About Computational Models 

In this web site, a large variety of digital models of molecules, nanoparticles and materials is collected. Models are given as sets of coordinates of all atoms present in the nanoparticle, cluster, molecule or supercell. The models have been carefully designed and created by taking into account a large number of factors. All models can be printed using a 3D printer (preferably color 3D printer). 

Models of Nanoparticles

Nanoparticles are defined as particles of materials with their one, two or all three dimensions limited to the length elow 100 nm. There are a number of factors to consider for creating models of nanoparticles. These factors are outlines as follows. 

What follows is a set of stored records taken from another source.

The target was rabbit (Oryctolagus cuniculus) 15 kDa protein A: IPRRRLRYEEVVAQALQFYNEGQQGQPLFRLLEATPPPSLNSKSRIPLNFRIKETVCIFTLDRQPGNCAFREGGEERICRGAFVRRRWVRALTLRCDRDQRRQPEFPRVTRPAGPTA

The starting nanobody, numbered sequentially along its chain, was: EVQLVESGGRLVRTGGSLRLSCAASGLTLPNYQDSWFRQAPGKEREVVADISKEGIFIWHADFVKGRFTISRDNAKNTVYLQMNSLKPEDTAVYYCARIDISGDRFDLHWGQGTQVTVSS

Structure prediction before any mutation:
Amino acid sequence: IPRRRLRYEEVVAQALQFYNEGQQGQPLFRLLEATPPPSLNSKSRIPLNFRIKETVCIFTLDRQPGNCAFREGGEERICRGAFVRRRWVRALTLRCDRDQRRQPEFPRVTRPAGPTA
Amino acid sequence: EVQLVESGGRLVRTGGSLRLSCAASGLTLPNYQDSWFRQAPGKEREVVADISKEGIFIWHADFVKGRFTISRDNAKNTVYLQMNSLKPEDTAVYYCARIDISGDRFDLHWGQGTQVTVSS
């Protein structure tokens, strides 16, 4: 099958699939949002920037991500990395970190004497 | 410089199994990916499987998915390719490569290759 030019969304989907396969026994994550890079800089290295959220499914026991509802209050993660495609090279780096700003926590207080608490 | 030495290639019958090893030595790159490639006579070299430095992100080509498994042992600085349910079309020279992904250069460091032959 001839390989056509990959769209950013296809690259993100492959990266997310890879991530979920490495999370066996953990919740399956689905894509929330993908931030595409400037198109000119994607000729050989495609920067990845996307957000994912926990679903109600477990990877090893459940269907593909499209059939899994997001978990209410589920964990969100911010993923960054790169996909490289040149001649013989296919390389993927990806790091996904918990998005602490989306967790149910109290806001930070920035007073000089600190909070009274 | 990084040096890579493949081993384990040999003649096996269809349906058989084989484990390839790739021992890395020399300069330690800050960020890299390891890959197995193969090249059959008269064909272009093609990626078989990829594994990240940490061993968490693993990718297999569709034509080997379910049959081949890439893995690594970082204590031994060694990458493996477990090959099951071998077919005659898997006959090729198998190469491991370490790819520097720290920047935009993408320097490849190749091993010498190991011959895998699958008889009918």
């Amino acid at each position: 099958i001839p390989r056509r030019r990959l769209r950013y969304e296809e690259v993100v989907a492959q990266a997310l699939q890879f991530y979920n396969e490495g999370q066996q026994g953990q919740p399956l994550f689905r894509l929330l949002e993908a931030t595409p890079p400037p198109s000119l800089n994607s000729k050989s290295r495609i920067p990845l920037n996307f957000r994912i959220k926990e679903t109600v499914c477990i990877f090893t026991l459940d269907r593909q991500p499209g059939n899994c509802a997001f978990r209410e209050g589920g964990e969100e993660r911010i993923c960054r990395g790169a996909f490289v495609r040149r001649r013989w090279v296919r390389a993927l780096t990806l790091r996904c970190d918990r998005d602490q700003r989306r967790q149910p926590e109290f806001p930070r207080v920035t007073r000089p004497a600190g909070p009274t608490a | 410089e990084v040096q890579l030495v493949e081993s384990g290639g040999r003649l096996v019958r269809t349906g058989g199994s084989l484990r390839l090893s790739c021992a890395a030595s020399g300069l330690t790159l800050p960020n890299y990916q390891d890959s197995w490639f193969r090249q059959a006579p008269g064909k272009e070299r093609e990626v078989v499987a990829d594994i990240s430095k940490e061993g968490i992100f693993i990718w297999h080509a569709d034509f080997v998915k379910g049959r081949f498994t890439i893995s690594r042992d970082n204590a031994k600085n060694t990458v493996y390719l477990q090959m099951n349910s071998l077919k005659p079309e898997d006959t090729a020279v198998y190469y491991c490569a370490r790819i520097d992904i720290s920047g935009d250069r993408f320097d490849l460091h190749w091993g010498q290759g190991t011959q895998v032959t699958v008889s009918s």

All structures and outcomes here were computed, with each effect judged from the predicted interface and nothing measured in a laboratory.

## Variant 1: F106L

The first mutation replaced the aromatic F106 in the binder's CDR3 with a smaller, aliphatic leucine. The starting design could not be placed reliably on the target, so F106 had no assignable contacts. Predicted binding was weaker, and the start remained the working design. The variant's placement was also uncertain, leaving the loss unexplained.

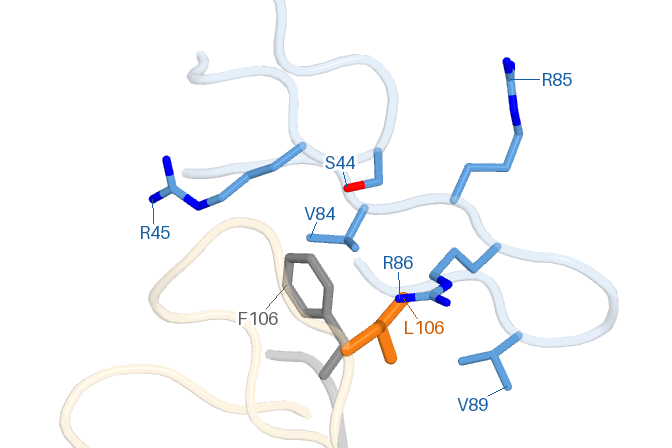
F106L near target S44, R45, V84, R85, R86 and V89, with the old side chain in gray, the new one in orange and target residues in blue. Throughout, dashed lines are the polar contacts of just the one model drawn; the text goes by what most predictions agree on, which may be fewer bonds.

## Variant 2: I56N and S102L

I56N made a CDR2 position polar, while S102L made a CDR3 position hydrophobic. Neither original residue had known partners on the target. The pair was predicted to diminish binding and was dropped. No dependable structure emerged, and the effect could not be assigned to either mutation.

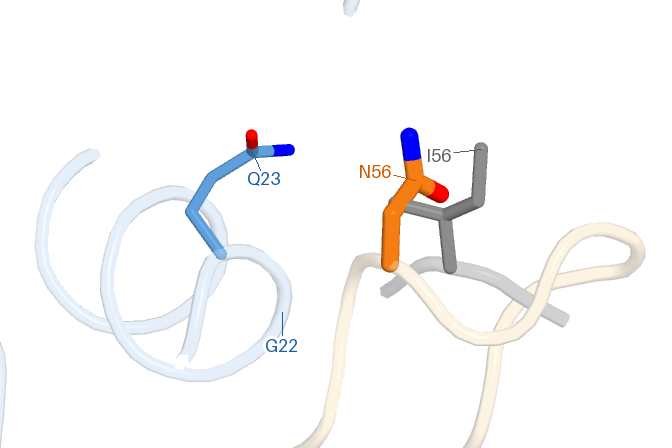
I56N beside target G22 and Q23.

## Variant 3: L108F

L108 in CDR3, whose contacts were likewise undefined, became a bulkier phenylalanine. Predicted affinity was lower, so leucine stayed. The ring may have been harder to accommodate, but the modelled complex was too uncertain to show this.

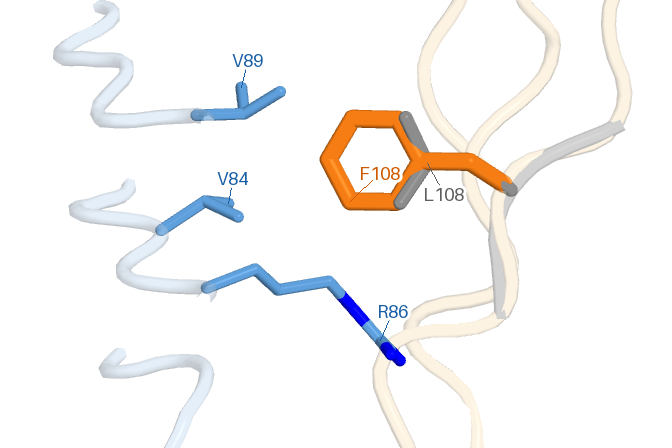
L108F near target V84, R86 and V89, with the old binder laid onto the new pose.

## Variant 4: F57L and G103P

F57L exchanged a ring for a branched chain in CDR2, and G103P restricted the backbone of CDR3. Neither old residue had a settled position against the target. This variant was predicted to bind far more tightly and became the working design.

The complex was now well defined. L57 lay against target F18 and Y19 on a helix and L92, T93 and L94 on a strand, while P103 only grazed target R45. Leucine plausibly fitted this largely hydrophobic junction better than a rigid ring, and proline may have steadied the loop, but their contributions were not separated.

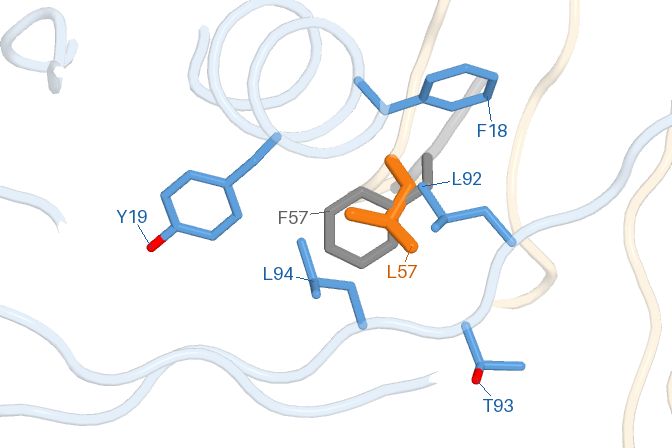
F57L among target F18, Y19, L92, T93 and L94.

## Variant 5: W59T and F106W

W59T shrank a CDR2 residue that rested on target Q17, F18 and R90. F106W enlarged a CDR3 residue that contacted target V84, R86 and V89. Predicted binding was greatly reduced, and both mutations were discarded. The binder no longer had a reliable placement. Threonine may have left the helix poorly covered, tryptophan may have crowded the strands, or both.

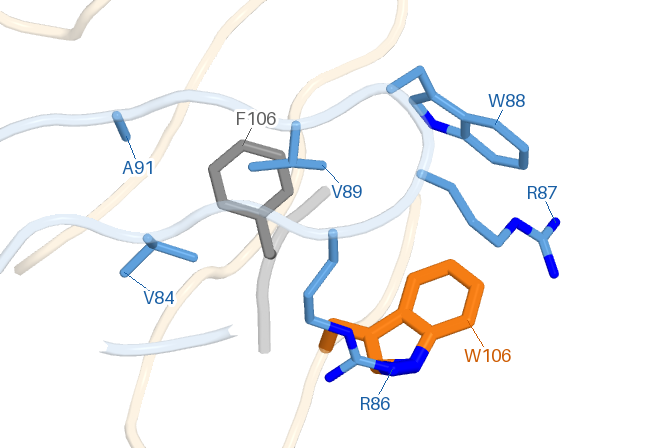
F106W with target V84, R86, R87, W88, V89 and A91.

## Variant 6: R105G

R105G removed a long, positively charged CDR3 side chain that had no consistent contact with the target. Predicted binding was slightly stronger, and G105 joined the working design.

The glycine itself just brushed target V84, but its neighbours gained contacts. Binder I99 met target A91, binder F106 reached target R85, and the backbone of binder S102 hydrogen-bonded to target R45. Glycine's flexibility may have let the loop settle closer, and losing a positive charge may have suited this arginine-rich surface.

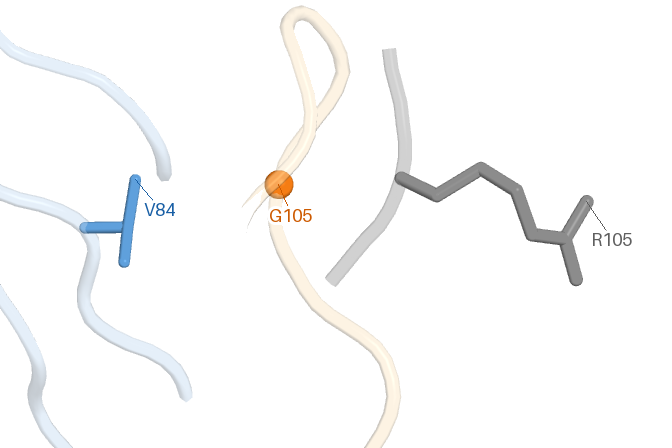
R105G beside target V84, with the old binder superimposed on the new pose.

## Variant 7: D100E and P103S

1.  The crystal structure of the material. For known materials, the crystal structure should be taken from the published sources. For new materials the crystal structure should be carefully elaborated. 
2. The size of the nanoparticles. Nanoparticles often have size in excess of 5 - 10 nm, and the number of atoms in such nanoparticles is beyond the capabilities of modern computational methods. Therefore, it is important to select smaller nanoparticles that adequately represent important properties of larger nanoparticles. 
3. The surfaces of the nanoparticle. During the sythesis, nanoparticles are aften prepared in amorphous state and then subjected to crystallization. Depending on conditions of synthesis and crystalization, different external facets appear in the nanoparticles, and the ratio of the different facets is different. Thus, the shape of the nanoparticles should be carefully crafted. 
4. The surface groups. The external surfaces, edges and vertices of nanoparticles often have to contain extralattice atoms and functional groups. For example, nanoparticles of titanium dioxide of anatase phase always have to have surface groups to keep the valent state of titanium (IV). Additionally, surface hydroxyl groups are always present in oxide nanoparticles prepared in aqueous systems. Some other surface groups can be introduced intentionally for tailoring the properties of the material. 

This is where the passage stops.